Vom Kuttrolf zum Stangenglas

Thementag im LWL-Industriemuseum Glashütte Gernheim

Bewertung:

Petershagen (lwl). Nicht nur bei Sammlern sind sie beliebt: kostbare Gläser des Mittelalters. Welche Arten von Glas kann¬ten die Menschen des Mittelalters? Wie stellte man sie her? Um dieses Geheimnis zu lüften, lädt der Landschaftsverband Westfalen-Lippe (LWL) am Sonntag, 4. Juli, in das LWL-Industriemuseum Glashütte Gernheim zum Thementag 'mittelalterliches Glas'.

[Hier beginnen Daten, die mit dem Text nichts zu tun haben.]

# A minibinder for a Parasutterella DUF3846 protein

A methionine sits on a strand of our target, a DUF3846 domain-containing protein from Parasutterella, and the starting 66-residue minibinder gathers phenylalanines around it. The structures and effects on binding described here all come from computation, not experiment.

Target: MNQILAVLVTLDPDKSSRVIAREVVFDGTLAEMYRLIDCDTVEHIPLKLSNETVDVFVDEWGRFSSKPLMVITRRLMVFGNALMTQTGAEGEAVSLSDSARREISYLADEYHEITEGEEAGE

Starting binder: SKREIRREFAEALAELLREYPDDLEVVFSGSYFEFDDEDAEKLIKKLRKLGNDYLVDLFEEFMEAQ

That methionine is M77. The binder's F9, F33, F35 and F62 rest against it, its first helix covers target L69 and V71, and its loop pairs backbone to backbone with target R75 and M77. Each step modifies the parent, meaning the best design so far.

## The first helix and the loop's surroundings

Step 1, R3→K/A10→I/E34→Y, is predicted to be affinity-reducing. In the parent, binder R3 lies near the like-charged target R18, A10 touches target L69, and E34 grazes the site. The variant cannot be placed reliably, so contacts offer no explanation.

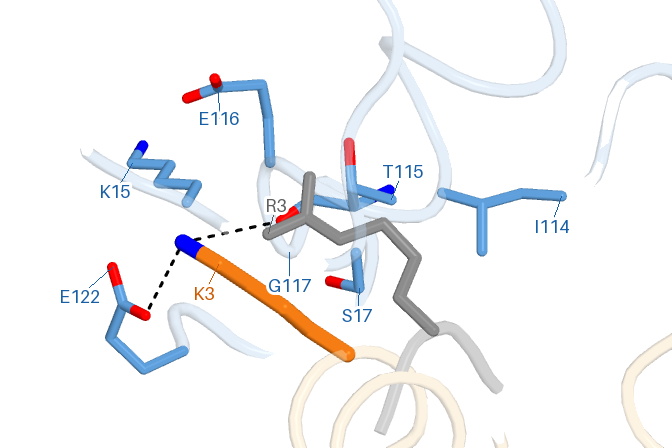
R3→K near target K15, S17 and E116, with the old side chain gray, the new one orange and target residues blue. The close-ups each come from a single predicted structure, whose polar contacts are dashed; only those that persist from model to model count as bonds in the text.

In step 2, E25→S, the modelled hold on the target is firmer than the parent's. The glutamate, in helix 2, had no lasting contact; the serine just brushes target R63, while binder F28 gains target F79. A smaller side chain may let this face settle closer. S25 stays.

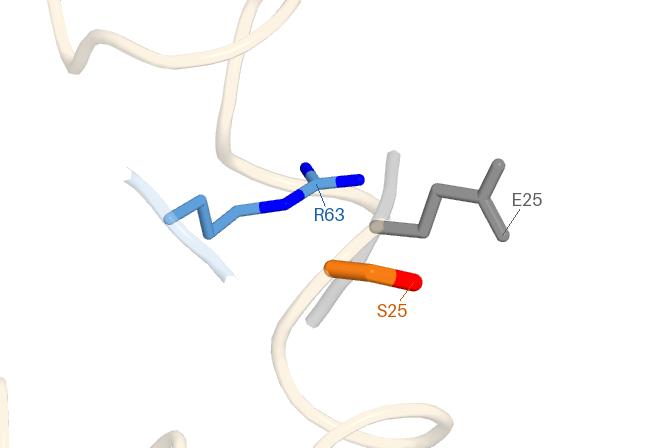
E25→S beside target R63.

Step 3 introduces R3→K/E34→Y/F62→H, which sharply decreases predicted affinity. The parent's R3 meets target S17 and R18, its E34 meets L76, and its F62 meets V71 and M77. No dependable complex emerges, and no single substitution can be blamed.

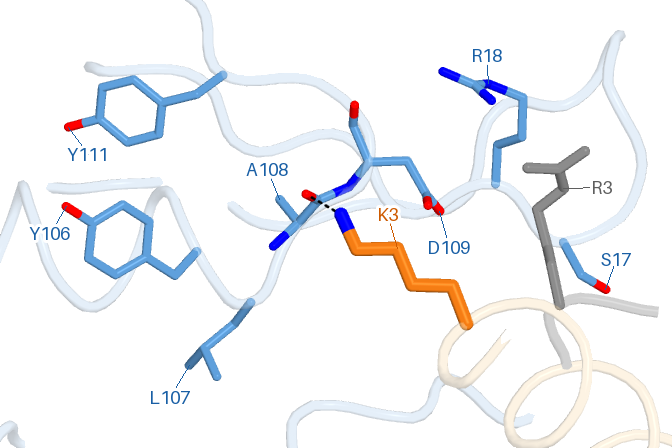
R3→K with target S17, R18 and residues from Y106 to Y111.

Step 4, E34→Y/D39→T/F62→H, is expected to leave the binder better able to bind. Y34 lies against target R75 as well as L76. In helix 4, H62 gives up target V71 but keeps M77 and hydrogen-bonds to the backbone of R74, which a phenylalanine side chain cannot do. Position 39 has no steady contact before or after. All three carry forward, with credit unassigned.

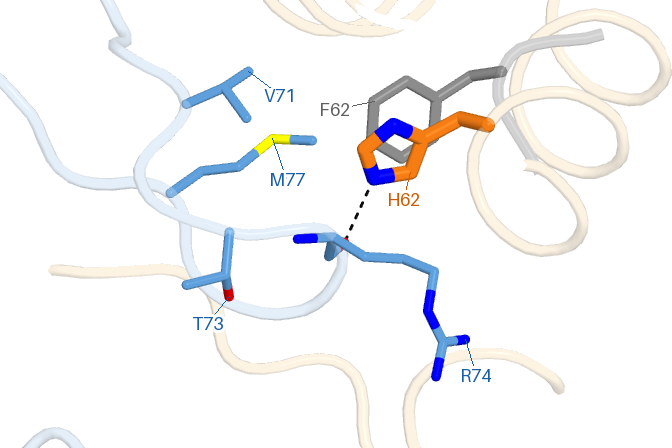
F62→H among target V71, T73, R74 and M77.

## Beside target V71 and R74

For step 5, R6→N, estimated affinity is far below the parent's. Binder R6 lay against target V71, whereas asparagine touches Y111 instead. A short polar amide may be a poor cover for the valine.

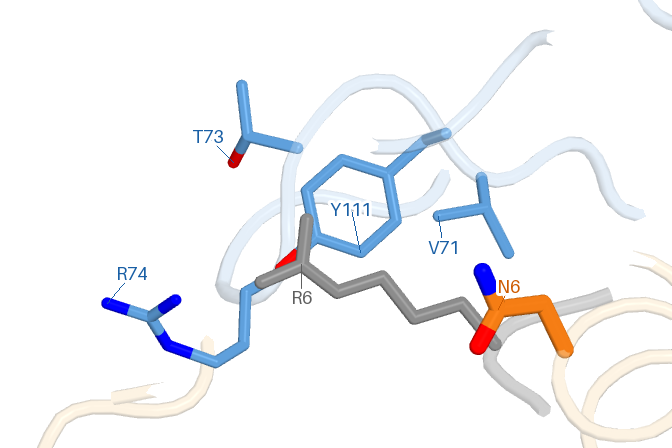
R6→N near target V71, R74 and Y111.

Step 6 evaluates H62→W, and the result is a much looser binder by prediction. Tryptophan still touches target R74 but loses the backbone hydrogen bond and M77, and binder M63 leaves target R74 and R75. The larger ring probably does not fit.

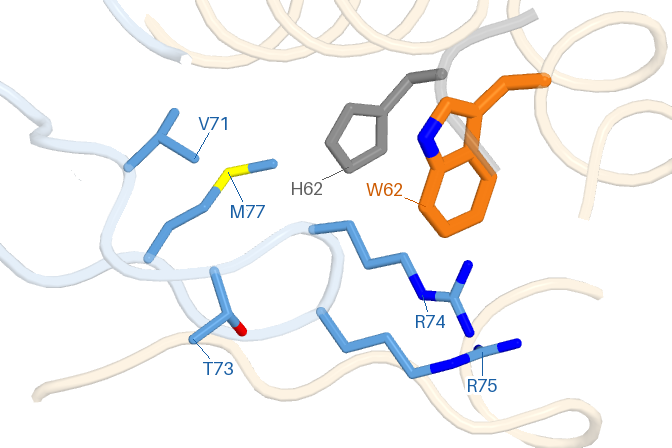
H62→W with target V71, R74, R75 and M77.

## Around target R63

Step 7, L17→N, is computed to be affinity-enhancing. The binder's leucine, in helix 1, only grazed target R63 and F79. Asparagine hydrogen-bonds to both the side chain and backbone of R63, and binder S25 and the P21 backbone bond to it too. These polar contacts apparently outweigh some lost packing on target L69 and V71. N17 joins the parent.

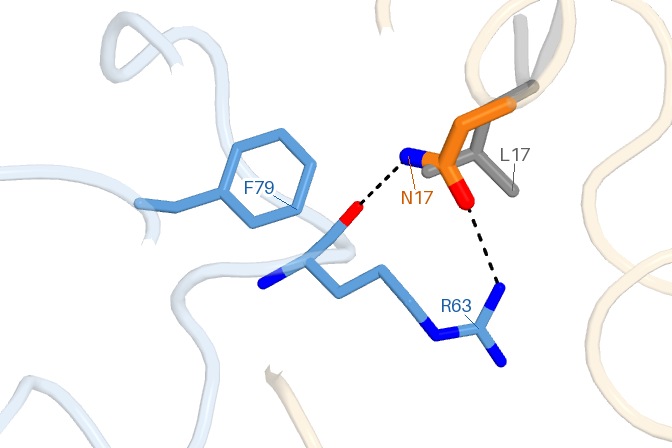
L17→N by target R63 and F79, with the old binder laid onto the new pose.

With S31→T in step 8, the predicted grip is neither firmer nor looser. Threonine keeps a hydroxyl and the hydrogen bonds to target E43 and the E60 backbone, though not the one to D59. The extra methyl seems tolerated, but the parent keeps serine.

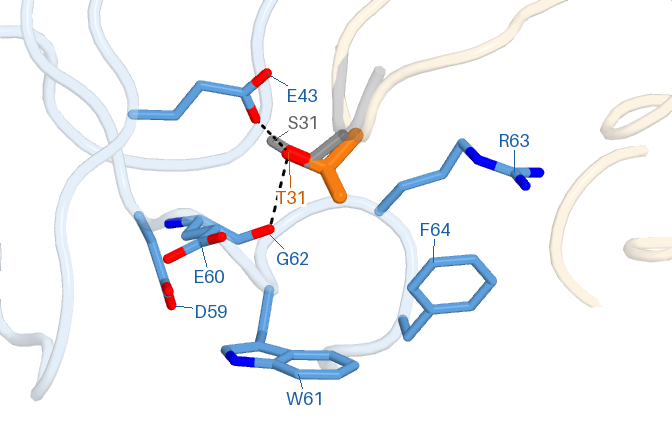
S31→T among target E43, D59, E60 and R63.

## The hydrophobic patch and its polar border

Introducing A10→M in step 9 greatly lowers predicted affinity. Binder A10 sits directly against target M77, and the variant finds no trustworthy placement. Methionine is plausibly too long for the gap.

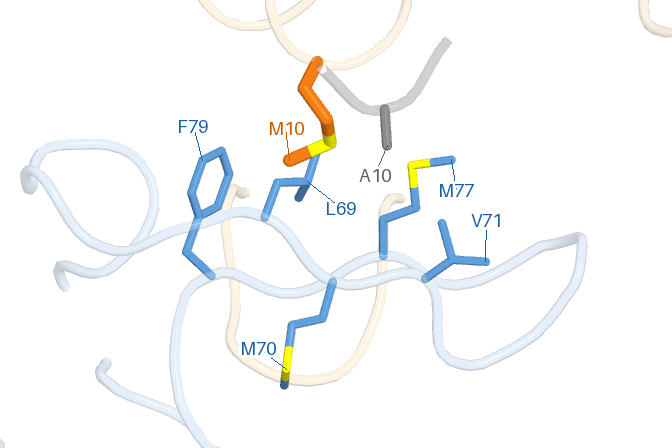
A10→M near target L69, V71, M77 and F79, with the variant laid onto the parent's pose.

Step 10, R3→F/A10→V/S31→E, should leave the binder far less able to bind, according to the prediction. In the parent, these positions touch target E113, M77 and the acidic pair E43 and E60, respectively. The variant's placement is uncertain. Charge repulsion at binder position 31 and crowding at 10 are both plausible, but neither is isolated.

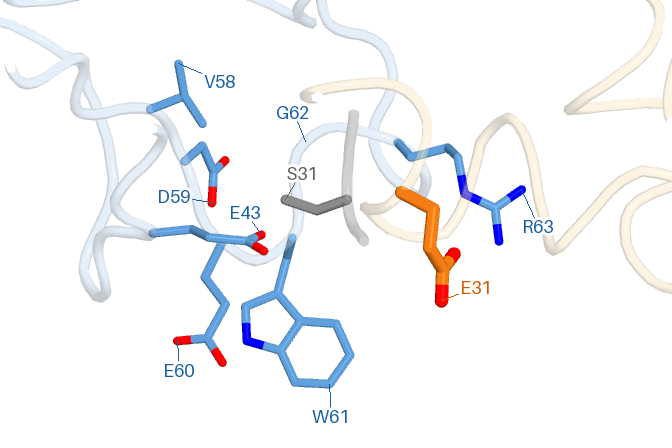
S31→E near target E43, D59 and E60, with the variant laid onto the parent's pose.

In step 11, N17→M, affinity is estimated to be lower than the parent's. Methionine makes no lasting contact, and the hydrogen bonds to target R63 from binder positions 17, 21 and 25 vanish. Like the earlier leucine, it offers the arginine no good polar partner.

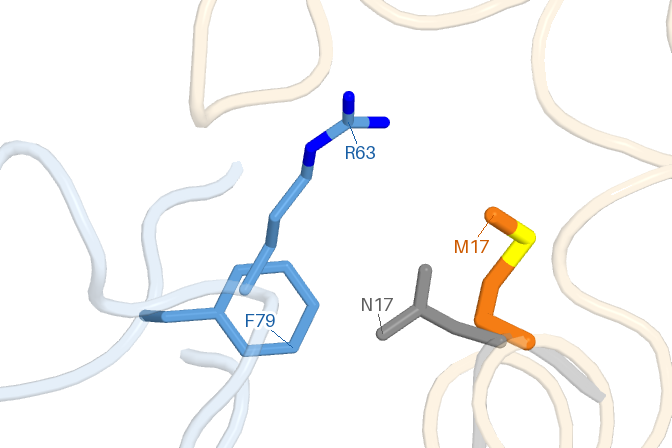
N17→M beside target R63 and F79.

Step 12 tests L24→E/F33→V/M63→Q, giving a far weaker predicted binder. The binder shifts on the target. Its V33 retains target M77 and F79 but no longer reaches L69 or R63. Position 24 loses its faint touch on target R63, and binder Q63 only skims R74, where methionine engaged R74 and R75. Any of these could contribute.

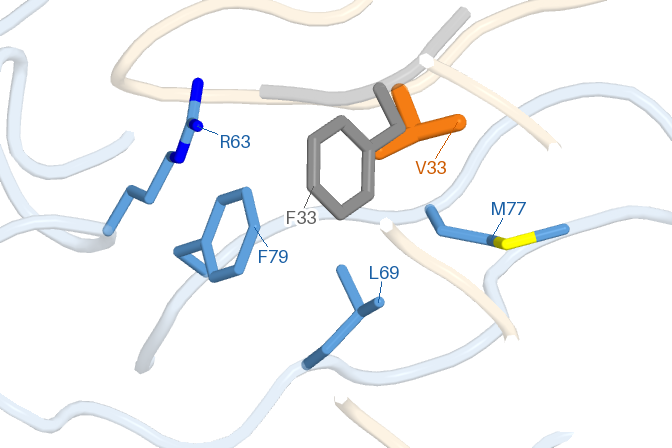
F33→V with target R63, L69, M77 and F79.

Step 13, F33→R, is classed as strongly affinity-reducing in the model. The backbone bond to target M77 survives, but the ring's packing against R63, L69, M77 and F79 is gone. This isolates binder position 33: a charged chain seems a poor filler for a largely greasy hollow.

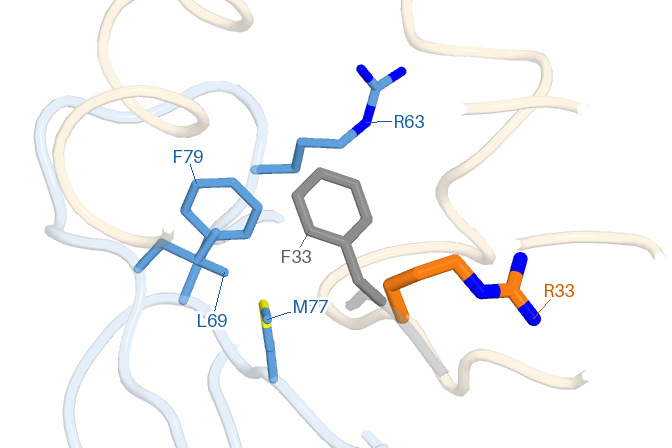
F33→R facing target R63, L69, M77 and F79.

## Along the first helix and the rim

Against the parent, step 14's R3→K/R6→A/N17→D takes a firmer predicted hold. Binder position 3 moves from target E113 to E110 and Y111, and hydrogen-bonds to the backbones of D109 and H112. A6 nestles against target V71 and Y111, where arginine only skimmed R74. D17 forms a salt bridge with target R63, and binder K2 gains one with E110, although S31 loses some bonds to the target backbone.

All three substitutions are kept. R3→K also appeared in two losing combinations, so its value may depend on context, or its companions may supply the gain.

Im Mittelalter galt mundgeblasenes Glas als erlesene Kostbarkeit, die nur zu besonderen Zwecken hergestellt wurde. Vorwiegend der Adel verwendete gläserne Becher und Flaschen. Diese Hohlgefäße zeigen einfache Formen, sind aber bereits mit charakteristischen Techniken verziert. Die Epoche brachte eigenständige Typen von Hohlglas hervor, so zum Beispiel den Nuppenbecher, der mit kleinen aufgesetzten Glas-'Noppen' verziert ist. Komplizierter ist ein Kuttrolf - die 'Gluckerflasche' - gestaltet: Der Hals dieser kompliziert aufgebauten Flasche besteht aus mehreren verschlungenen Röhren, so dass beim Ausgießen ein glucksendes Geräusch entsteht.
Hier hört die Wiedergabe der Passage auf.